## Records provided
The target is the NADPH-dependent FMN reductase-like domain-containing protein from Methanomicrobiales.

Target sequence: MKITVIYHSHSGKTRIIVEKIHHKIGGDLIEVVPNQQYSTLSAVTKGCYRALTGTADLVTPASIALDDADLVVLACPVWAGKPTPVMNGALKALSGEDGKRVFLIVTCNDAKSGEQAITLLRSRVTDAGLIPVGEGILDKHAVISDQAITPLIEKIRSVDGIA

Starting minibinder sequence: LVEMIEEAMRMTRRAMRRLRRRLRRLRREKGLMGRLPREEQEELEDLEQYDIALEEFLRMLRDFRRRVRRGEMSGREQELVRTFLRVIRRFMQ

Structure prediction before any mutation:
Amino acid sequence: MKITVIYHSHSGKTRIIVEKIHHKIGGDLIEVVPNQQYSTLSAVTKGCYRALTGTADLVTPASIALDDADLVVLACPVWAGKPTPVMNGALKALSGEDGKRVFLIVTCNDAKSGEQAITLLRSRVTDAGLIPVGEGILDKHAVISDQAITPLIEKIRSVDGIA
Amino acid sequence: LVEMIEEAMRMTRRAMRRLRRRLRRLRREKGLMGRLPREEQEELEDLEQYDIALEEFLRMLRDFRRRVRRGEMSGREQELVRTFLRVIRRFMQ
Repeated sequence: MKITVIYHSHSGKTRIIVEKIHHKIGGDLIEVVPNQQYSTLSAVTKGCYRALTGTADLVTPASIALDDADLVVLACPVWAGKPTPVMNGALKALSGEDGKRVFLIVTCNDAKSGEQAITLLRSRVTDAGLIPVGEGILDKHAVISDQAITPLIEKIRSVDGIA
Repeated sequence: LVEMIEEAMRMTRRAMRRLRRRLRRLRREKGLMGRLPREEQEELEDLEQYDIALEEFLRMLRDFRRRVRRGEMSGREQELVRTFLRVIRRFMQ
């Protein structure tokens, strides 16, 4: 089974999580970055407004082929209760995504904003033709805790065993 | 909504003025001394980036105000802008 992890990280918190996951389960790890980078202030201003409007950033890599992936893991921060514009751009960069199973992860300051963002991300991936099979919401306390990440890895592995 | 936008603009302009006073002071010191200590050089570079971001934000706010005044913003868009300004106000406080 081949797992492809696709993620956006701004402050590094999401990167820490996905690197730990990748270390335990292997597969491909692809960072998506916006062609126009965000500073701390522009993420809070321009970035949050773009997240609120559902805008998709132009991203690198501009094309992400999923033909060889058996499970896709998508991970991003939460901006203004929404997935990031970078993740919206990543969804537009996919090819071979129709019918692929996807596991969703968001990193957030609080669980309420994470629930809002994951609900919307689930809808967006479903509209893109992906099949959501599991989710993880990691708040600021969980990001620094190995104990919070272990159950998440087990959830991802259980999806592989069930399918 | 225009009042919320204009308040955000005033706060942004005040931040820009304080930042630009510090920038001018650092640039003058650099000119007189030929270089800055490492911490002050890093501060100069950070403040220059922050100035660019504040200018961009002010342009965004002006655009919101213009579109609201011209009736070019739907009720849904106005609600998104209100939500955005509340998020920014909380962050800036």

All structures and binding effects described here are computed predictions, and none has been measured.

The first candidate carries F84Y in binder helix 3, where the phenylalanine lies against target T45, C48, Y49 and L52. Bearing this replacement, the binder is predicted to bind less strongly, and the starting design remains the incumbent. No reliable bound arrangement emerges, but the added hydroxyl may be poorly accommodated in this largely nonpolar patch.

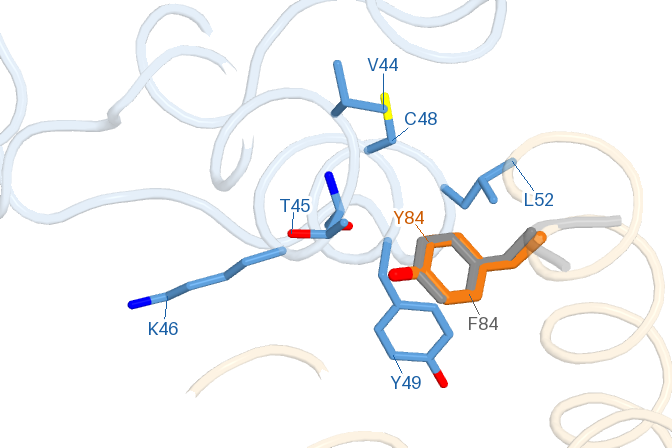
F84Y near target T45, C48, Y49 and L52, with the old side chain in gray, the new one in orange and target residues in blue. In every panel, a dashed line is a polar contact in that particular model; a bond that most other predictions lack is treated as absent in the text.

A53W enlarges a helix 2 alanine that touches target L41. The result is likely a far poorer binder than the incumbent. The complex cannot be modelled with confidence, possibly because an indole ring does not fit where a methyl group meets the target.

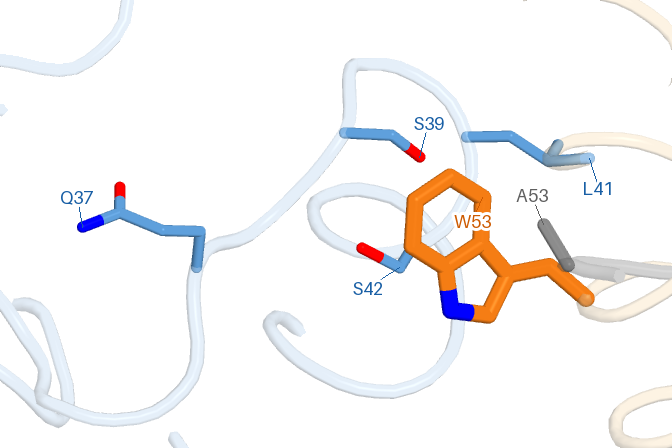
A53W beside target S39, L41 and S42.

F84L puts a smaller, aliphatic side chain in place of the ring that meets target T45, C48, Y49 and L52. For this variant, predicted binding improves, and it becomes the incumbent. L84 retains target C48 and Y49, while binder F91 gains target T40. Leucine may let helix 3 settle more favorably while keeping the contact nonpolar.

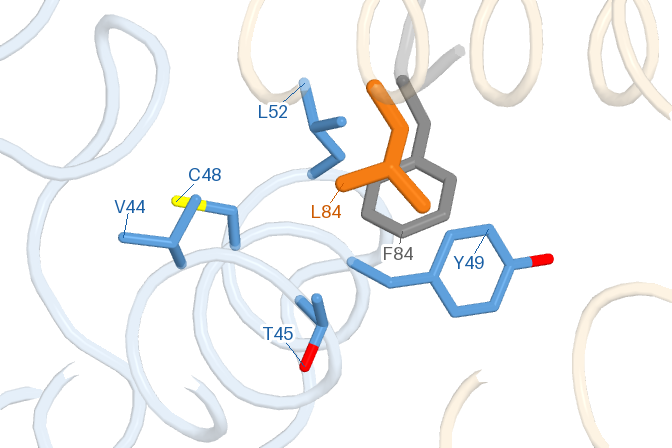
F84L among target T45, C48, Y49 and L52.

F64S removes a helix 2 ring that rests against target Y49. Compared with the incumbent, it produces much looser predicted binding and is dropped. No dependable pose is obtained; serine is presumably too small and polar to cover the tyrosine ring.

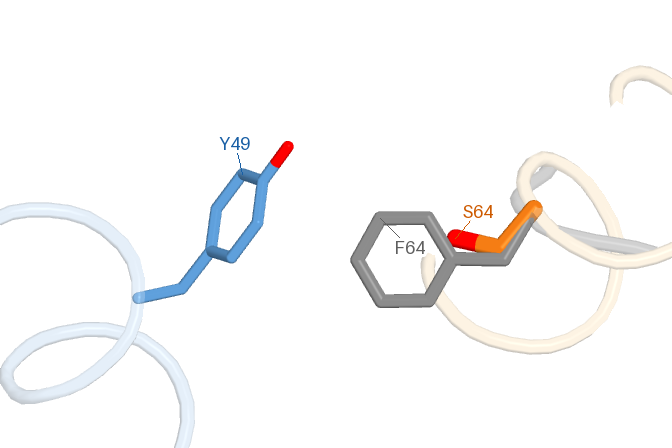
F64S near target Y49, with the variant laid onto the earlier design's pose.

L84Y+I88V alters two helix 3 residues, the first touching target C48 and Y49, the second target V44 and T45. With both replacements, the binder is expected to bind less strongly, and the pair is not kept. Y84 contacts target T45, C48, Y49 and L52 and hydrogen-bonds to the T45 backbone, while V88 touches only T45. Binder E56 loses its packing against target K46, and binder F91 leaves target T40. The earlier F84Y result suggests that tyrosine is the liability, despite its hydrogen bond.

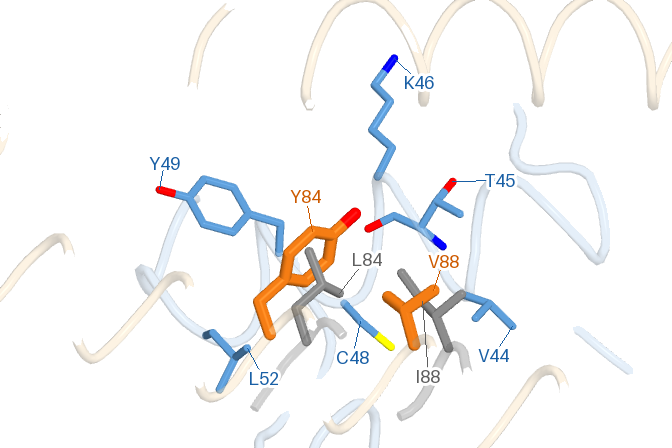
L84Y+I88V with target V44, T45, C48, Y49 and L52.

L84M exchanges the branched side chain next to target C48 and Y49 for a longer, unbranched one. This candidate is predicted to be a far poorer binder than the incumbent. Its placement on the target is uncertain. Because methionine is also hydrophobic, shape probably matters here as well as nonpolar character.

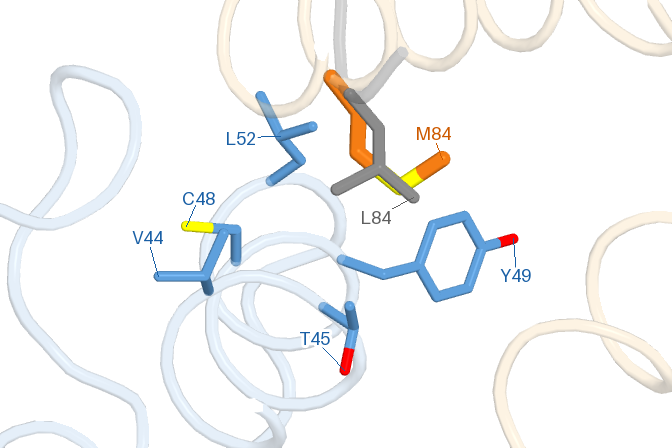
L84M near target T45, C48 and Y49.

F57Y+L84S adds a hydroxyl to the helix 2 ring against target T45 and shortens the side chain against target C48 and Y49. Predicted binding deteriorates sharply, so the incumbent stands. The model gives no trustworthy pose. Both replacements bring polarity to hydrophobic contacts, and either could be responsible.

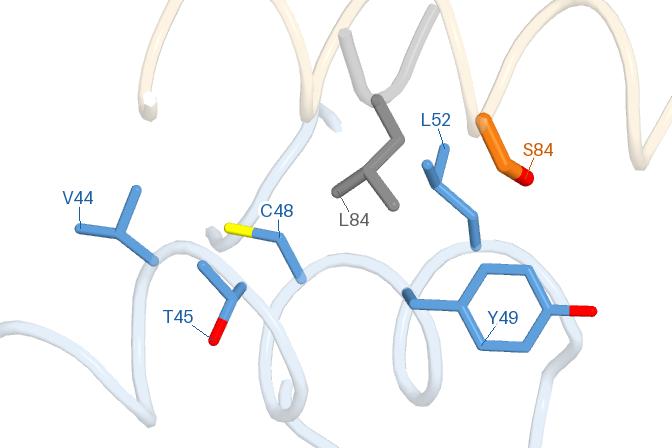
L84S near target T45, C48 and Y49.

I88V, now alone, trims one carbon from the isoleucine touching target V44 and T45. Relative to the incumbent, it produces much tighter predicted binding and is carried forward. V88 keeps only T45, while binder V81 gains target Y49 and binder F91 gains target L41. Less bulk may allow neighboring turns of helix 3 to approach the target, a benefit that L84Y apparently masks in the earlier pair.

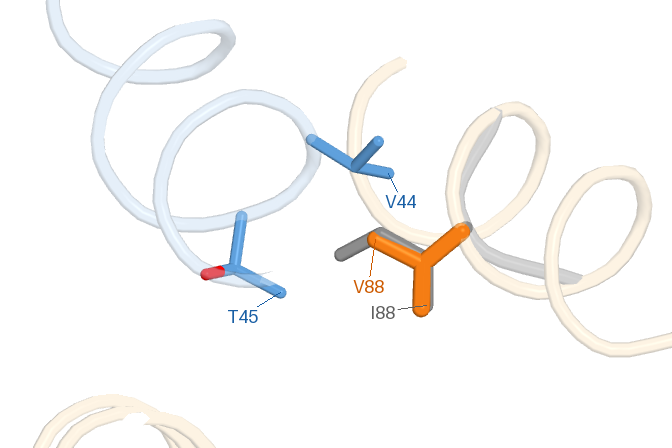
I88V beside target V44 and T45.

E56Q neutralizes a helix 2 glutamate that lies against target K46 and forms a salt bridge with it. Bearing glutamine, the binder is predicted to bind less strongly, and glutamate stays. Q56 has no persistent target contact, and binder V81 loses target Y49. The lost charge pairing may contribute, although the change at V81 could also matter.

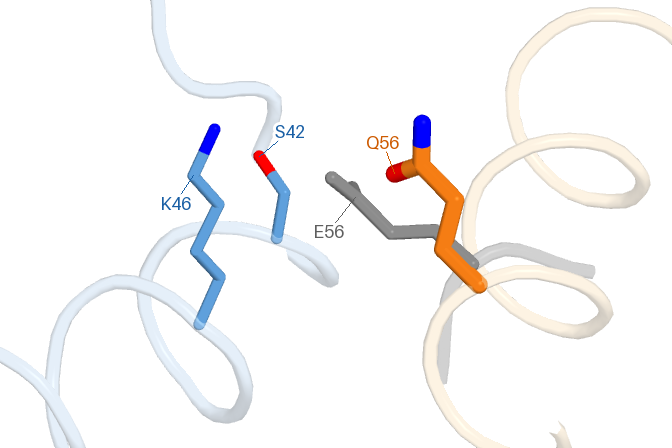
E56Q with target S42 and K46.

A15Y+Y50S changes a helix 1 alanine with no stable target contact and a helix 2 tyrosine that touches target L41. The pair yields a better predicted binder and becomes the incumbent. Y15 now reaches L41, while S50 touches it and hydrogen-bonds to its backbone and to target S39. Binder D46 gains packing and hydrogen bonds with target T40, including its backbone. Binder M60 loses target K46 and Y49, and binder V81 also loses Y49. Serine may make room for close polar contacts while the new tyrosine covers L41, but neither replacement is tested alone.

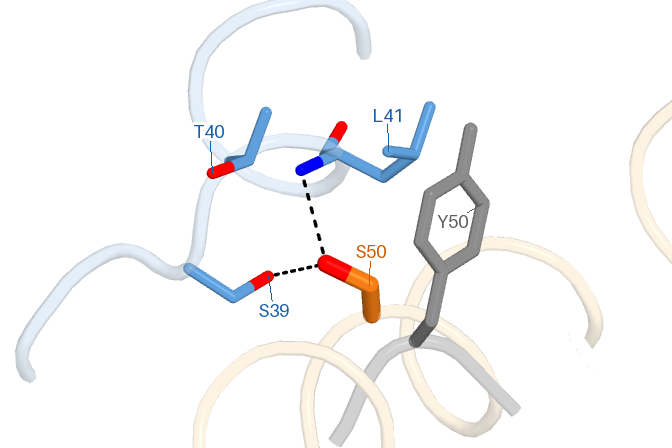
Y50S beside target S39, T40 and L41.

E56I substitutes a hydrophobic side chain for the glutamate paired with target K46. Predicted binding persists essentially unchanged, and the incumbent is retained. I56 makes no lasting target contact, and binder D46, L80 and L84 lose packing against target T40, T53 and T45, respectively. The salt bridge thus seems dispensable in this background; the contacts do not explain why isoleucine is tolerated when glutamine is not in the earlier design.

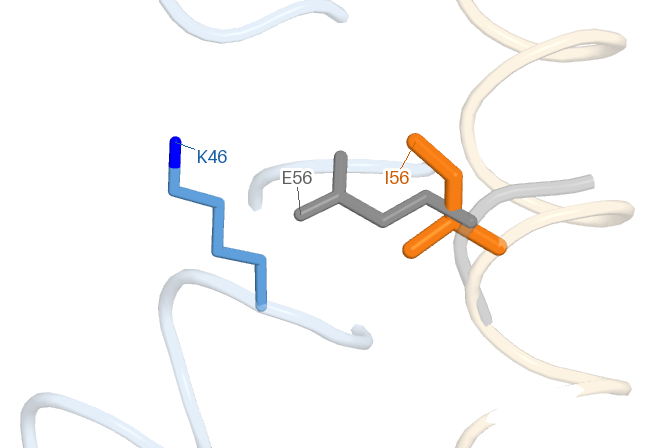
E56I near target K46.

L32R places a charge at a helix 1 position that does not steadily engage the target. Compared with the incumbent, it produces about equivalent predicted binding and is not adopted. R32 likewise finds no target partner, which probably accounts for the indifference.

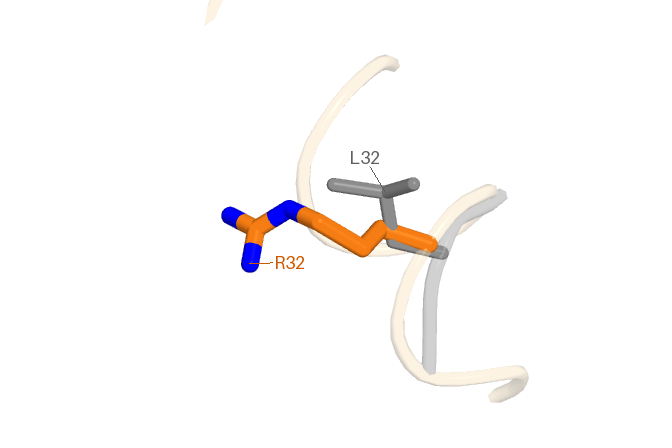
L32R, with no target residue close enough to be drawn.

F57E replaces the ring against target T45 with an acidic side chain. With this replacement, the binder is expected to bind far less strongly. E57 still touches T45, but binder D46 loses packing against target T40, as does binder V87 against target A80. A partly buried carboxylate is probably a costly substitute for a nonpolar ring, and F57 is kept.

## What you will do
Working from the data above, extract solely the lines from the one containing "L84S near target T45, C48 and Y49." through the one containing "I88V, now alone, trims", exactly as they appear, both included.

## Task output
L84S near target T45, C48 and Y49.

I88V, now alone, trims one carbon from the isoleucine touching target V44 and T45. Relative to the incumbent, it produces much tighter predicted binding and is carried forward. V88 keeps only T45, while binder V81 gains target Y49 and binder F91 gains target L41. Less bulk may allow neighboring turns of helix 3 to approach the target, a benefit that L84Y apparently masks in the earlier pair.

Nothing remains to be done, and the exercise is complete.